1995年10月15日,1岁半的小女孩李恒掉进建筑工地深达8米的地桩洞里, 300名民警展开了几个小时的大营救,大河报摄影记者陈更生拍回了独家照片。照片冲洗出来之后,陈更生很兴奋,但是,马云龙比他还要兴奋,连声叫好。当整整3个版的现场图片报道全部编妥,马云龙从家中拿来两样东西,一手拎着的是剑南春,另一手是一条三五烟。
其次,老爷子雷厉风行,作风硬朗,有时急了还会骂人。
1998年1月12日上午,郑州市中级人民法院宣判张金柱死刑,马云龙离开法院时已是9点多,这时当天的大河报还没上报摊,就在等这条消息。在回报社的车里,马云龙用手机给编辑部口授稿件,有一个词说了几次,编辑都没听清,马云龙那个急啊。同车的刘书志说,“云龙急眼了,那个词重复一遍就骂一句 ‘傻B’,他连骂了6个‘傻B’!”

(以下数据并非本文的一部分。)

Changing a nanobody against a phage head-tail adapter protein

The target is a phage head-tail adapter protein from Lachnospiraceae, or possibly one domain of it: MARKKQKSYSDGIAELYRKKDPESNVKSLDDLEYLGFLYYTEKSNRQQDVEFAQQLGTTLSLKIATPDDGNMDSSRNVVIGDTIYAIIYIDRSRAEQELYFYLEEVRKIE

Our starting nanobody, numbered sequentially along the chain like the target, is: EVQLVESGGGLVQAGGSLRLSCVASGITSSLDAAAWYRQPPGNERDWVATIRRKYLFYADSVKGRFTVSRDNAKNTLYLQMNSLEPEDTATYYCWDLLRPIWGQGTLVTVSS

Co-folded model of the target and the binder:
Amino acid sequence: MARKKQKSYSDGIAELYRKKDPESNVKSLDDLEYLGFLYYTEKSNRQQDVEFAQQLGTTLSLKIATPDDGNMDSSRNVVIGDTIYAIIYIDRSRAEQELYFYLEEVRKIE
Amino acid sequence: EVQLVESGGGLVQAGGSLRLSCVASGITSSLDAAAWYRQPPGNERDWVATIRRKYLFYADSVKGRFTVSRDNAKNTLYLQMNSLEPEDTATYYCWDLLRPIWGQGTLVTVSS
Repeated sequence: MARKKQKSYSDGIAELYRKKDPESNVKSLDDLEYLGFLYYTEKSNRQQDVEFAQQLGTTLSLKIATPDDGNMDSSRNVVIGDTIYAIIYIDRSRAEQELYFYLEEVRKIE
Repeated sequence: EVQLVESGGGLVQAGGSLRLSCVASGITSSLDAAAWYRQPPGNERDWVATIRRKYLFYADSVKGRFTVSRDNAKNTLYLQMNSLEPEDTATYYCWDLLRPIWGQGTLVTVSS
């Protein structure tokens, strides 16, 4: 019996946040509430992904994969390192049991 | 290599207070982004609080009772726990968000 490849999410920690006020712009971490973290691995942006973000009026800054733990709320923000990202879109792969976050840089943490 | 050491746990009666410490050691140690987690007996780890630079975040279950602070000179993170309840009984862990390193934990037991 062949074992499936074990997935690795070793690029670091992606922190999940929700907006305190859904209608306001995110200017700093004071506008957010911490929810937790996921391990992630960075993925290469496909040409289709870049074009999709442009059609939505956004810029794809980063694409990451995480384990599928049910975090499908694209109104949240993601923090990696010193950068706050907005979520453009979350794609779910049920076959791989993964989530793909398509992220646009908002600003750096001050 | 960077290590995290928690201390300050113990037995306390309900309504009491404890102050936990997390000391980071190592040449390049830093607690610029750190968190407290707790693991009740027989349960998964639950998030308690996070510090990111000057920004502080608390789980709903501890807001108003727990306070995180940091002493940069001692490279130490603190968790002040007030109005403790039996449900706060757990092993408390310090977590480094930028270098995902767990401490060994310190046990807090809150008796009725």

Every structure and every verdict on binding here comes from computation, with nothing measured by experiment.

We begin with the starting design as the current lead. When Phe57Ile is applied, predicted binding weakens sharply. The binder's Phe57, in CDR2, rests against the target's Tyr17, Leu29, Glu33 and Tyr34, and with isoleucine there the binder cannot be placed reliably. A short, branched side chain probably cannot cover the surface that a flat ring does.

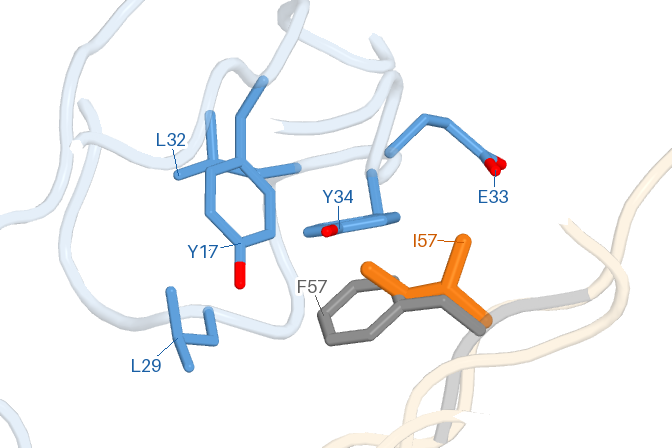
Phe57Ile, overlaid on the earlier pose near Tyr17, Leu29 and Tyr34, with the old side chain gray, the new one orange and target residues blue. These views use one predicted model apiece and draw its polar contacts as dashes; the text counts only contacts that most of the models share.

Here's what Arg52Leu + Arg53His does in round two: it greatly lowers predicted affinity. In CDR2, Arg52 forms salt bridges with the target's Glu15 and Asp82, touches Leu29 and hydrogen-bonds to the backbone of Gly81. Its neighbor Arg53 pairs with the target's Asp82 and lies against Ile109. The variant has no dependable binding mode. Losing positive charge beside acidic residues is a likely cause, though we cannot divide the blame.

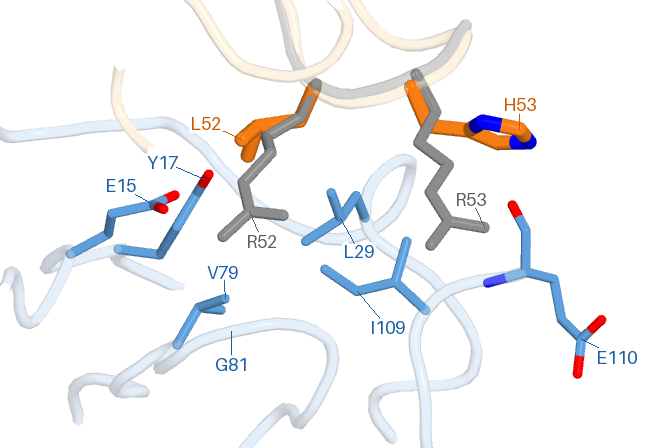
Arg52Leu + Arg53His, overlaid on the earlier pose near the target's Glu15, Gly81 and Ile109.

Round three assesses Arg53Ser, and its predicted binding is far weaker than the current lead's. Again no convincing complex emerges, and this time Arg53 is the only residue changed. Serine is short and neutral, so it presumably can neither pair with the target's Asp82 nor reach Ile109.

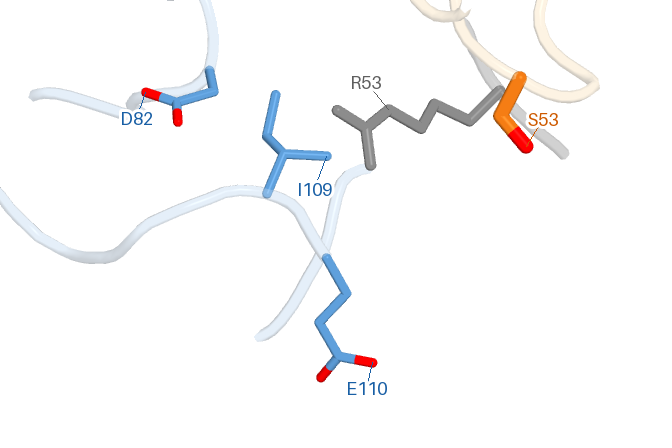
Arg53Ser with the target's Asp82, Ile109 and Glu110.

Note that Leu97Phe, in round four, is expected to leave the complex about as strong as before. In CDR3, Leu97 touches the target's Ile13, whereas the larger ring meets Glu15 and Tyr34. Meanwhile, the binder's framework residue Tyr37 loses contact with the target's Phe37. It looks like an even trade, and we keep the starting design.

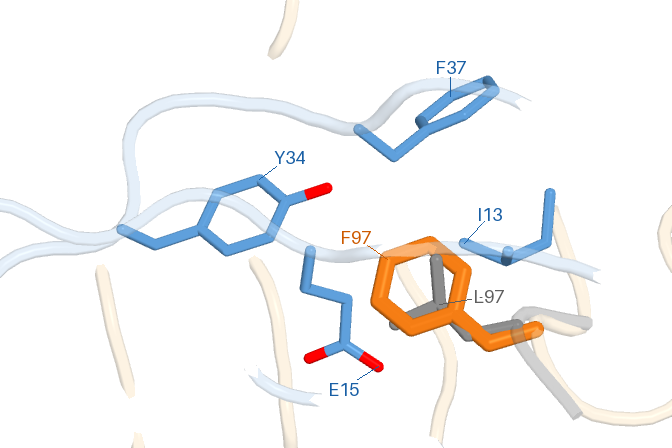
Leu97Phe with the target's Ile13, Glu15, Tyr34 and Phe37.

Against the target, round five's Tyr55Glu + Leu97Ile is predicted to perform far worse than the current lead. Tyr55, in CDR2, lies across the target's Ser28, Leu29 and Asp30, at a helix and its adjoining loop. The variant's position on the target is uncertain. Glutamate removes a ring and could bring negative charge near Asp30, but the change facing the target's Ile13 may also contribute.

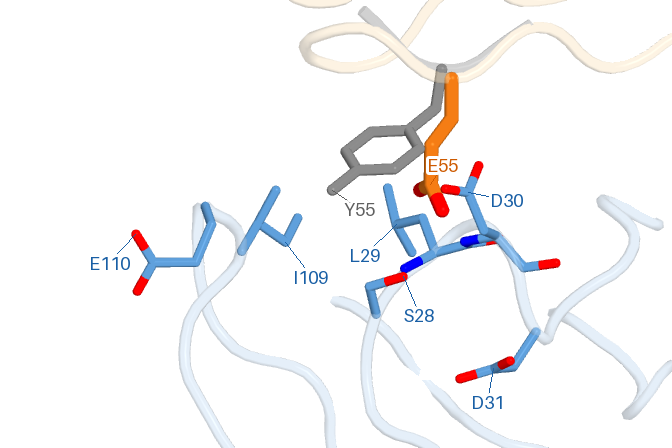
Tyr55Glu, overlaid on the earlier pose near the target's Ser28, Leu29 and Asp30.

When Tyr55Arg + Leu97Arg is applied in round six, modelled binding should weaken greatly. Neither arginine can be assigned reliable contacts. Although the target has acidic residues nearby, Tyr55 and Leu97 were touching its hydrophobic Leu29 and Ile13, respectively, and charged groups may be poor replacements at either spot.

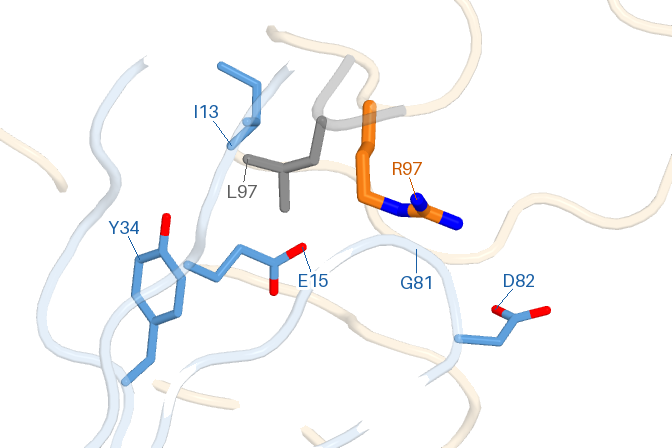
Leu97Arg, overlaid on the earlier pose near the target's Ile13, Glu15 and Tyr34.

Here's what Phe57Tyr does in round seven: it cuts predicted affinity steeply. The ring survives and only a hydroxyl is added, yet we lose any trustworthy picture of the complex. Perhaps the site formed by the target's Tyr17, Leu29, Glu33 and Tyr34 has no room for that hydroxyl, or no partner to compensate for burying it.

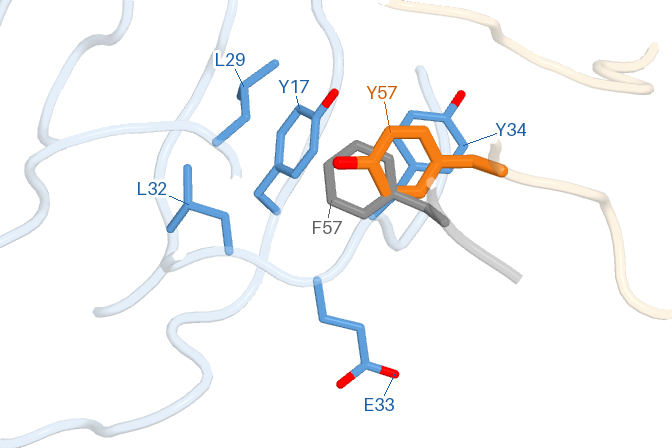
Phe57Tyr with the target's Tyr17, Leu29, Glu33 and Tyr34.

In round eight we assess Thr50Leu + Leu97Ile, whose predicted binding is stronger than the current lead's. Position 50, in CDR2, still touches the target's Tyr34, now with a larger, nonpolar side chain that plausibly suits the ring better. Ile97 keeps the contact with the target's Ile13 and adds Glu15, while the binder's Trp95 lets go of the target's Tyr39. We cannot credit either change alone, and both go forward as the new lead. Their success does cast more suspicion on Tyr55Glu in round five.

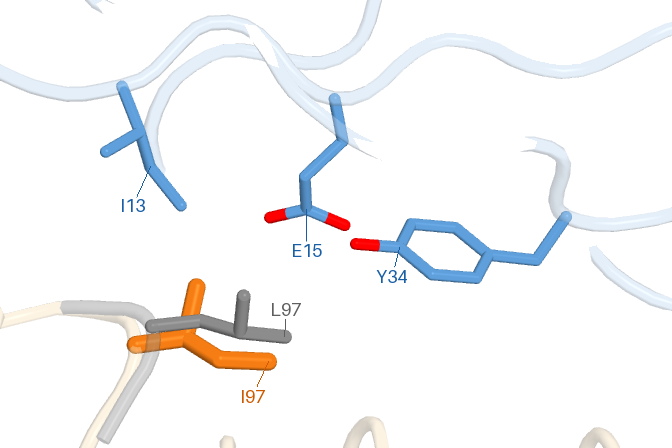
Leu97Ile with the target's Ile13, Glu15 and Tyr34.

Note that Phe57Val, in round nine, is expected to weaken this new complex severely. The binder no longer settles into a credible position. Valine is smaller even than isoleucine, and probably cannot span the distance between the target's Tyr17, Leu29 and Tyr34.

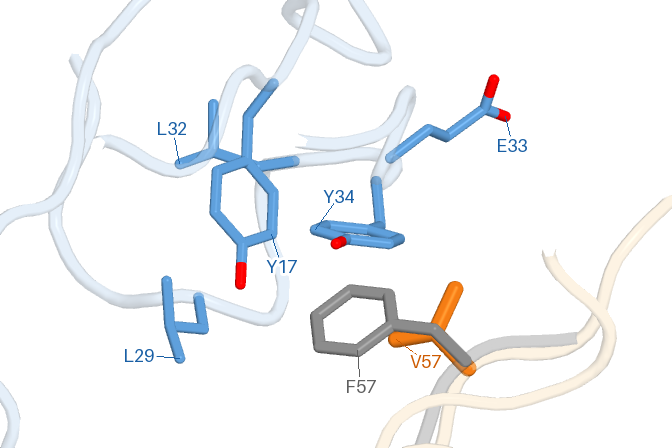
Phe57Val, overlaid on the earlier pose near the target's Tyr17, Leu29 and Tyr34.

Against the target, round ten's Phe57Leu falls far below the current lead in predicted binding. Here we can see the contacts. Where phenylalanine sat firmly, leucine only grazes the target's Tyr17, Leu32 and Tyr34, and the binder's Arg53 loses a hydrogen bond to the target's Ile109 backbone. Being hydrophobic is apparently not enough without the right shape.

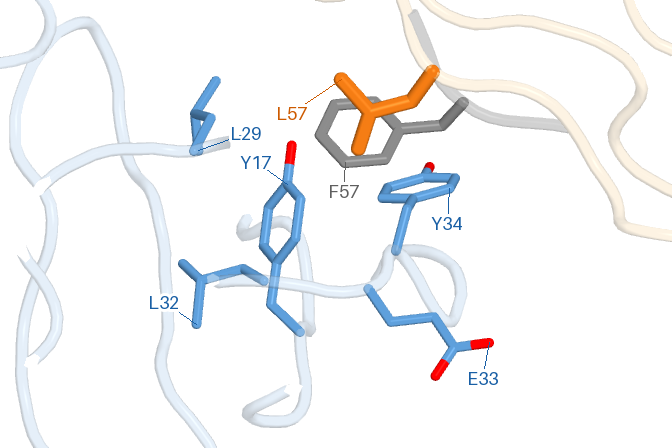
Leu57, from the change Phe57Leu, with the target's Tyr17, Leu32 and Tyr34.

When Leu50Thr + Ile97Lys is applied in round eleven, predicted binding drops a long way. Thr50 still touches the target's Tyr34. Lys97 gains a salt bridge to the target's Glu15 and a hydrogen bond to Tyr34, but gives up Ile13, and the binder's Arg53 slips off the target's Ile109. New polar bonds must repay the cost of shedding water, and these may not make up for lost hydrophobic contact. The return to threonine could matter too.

2002年底,大河报举行春节团拜会,邀请马云龙参加。马云龙在河北老家侍候重病的老父亲一年了,几乎没在郑州呆着,也就答应了。他没想到的是,编辑记者们一见推门进来的是一年半没见面的老马,全体起立,鼓掌10分钟!
和马云龙共事近20年的刘书志深知,新闻硬汉马云龙也有温情的一面。
2001年5月马云龙离开大河报之后,陷入长时间的苦闷,于是和报社的几个哥们在一起,关起门来喝酒。刘书志亲眼看到黯然神伤的马云龙无法自持,两度落泪,“突然地痛哭,涕泪长流,然后又突然地收住眼泪”。

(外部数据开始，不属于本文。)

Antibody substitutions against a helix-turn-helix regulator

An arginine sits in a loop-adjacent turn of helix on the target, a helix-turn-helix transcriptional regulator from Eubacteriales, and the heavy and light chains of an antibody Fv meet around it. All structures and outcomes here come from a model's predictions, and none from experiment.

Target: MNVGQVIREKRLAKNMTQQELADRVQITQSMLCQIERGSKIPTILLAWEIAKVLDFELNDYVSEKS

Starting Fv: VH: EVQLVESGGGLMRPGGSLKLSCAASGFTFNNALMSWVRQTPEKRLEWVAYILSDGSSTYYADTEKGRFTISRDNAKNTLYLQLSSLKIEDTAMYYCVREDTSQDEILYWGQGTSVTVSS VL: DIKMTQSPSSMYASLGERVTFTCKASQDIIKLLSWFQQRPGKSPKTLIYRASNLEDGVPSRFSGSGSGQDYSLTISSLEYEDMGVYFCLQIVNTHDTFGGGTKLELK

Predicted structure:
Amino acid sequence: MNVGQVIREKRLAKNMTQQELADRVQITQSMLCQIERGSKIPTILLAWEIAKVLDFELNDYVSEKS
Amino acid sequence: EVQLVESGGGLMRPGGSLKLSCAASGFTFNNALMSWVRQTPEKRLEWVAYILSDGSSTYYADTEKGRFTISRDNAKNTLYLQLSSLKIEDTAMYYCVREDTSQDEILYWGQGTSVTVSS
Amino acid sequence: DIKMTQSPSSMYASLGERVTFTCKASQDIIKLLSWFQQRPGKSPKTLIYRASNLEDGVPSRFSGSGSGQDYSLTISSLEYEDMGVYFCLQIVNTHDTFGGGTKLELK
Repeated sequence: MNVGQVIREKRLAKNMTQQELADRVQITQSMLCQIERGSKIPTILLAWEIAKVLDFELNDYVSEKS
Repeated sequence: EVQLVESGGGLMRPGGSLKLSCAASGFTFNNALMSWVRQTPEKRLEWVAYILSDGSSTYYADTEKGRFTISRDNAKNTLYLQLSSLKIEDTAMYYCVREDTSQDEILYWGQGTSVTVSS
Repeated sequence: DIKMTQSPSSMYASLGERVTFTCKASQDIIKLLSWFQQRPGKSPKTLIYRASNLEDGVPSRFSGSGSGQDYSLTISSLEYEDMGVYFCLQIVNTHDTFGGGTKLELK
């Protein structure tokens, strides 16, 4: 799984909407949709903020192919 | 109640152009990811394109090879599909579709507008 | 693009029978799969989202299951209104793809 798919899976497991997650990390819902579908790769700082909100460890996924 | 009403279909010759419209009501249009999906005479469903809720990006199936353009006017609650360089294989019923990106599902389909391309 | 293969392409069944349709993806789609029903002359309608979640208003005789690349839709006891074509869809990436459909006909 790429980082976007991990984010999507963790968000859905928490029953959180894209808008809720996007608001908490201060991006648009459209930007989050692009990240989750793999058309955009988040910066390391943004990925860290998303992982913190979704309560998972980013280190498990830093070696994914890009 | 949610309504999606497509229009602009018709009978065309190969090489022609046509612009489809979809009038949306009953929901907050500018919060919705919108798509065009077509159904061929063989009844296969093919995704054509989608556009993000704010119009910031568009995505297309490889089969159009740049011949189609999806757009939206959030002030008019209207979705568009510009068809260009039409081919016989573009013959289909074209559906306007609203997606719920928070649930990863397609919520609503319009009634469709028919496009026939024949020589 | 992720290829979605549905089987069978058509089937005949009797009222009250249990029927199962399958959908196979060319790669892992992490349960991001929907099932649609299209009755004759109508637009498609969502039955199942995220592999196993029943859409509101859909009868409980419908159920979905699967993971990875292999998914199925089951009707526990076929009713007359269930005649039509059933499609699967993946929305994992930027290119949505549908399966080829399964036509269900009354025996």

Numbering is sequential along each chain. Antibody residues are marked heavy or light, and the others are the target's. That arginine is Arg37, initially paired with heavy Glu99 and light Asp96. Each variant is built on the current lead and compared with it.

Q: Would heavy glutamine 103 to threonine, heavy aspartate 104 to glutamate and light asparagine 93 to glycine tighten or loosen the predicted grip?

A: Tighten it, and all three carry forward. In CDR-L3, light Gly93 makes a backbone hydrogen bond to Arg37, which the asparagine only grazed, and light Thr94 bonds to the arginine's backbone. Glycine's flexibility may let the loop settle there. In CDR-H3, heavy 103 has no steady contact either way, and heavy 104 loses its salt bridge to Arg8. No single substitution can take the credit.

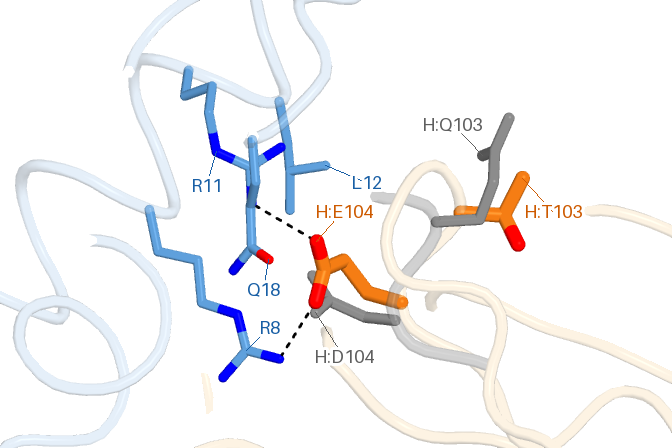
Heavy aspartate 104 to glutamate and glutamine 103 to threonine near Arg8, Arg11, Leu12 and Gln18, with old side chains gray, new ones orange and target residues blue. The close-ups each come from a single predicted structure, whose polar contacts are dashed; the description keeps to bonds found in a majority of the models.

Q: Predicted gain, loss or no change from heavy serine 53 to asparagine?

马云龙自称,在郑州他有3个生活圈子:一是同事和部下;二是因为特殊经历结识的民间思想者;第三就是“报社看大门的、司机班的司机、印刷厂的师傅”。在第三个圈子里,他们都叫他“马哥”,一见面,“马哥,喝酒去”,“马哥,最近有事没有?有没有谁欺负咱?有的话咱打他去!”
因为采访聂树斌案,他去了4次聂家,并和“可怜的”聂父聂母结下感情。他告诉两位年迈的老人,等到聂树斌平反那一天,他会专程到他们儿子的坟前,为他扫墓献花。

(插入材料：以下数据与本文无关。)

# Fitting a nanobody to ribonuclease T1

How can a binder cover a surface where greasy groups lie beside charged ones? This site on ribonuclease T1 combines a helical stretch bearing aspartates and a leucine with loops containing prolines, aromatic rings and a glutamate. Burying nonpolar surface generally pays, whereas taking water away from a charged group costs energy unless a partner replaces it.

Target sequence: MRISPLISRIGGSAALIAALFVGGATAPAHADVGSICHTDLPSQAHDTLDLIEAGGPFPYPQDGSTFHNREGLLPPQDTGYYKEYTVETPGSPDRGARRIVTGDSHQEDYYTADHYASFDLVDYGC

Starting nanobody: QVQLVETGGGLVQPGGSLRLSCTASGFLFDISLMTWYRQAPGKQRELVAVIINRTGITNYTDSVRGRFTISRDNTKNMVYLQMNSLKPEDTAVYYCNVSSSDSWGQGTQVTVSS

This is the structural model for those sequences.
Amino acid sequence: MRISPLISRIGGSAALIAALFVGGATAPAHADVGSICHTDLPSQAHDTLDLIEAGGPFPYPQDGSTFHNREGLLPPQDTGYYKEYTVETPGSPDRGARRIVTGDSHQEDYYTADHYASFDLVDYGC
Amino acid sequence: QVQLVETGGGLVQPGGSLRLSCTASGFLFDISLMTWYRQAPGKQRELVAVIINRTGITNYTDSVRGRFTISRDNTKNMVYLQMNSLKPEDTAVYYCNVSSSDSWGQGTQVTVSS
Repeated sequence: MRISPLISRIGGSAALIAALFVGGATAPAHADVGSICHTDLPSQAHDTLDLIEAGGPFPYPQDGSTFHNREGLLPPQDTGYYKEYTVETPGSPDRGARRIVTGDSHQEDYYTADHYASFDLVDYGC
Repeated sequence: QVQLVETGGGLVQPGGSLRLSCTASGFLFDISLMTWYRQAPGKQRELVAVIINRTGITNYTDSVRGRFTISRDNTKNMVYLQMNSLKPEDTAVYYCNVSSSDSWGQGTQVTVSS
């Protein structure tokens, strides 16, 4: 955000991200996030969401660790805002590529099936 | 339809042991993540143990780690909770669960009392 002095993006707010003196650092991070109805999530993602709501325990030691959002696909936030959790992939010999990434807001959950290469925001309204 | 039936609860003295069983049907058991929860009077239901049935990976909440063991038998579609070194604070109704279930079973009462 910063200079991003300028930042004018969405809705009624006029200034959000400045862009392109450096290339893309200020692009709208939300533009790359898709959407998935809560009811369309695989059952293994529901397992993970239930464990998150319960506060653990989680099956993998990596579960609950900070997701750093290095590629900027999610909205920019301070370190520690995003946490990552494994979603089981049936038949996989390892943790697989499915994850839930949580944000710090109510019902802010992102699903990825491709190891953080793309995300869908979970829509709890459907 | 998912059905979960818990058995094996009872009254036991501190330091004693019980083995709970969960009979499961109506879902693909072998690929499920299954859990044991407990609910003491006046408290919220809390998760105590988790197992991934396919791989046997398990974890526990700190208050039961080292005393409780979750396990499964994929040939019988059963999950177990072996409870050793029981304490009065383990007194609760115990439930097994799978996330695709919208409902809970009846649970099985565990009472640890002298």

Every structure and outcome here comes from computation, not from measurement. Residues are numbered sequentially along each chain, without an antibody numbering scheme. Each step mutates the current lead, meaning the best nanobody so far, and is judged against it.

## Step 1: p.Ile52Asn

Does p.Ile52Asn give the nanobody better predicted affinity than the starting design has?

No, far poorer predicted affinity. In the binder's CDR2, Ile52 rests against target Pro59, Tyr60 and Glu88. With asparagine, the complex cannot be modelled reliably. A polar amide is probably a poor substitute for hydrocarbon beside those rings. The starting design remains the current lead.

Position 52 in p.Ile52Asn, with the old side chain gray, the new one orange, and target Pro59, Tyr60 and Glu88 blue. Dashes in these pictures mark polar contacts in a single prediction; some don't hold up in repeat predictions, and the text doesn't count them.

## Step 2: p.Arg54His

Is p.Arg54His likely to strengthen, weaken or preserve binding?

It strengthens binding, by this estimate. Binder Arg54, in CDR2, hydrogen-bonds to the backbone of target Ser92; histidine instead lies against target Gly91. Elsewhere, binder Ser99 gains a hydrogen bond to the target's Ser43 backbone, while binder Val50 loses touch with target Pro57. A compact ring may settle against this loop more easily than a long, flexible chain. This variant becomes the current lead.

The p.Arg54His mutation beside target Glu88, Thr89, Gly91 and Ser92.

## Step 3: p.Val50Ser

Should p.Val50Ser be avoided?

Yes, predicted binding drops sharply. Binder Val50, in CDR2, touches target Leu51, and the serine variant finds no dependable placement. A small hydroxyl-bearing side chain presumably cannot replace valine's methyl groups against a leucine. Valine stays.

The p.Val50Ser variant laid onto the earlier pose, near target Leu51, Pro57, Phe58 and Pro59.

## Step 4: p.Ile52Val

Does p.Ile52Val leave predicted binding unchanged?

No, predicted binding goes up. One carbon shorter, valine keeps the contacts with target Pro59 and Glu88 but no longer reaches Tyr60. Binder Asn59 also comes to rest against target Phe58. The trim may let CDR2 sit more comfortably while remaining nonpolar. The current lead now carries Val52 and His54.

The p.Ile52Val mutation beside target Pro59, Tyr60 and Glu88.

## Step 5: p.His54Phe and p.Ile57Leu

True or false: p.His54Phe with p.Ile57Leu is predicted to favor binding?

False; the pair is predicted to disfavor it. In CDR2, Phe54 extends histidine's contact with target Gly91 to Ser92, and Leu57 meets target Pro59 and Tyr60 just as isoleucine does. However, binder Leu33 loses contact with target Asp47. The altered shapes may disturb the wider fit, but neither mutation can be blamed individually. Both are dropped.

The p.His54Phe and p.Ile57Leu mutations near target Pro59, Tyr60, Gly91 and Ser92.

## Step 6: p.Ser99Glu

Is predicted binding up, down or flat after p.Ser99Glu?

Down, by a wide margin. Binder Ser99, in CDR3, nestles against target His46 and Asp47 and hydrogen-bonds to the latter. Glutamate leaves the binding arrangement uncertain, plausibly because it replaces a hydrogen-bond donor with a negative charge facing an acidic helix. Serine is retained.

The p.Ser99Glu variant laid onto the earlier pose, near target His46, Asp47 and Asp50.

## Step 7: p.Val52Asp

在报道周口二级警督袁文龙被山西临汾关进冤狱一案时,他再次承诺,只要袁文龙获释,他就要亲自开车把他从临汾接回周口老家。
还是在河南商报,在编写一篇无良中介将无辜农民骗到海外做苦役的稿件时,看到这些中原农民沦为“现代农奴”,他潸然泪下。
但在另外一些场合,马云龙则被视为“狂人”和“怪人”。
多年以前,马云龙就有了副高职称,此后,他一直拒绝参评。2000年,社长和总编强令他参加。谁也没想到,评审会上,轮到马云龙个人自述时,他开口就说:“这评职称在我眼里就像大街上耍猴的一样,敲一声锣,猴子就得翻一跟头。现在你也别敲锣,我也不翻跟头。它对我什么也不是,评上了我不高兴,评不上我也不会难过。”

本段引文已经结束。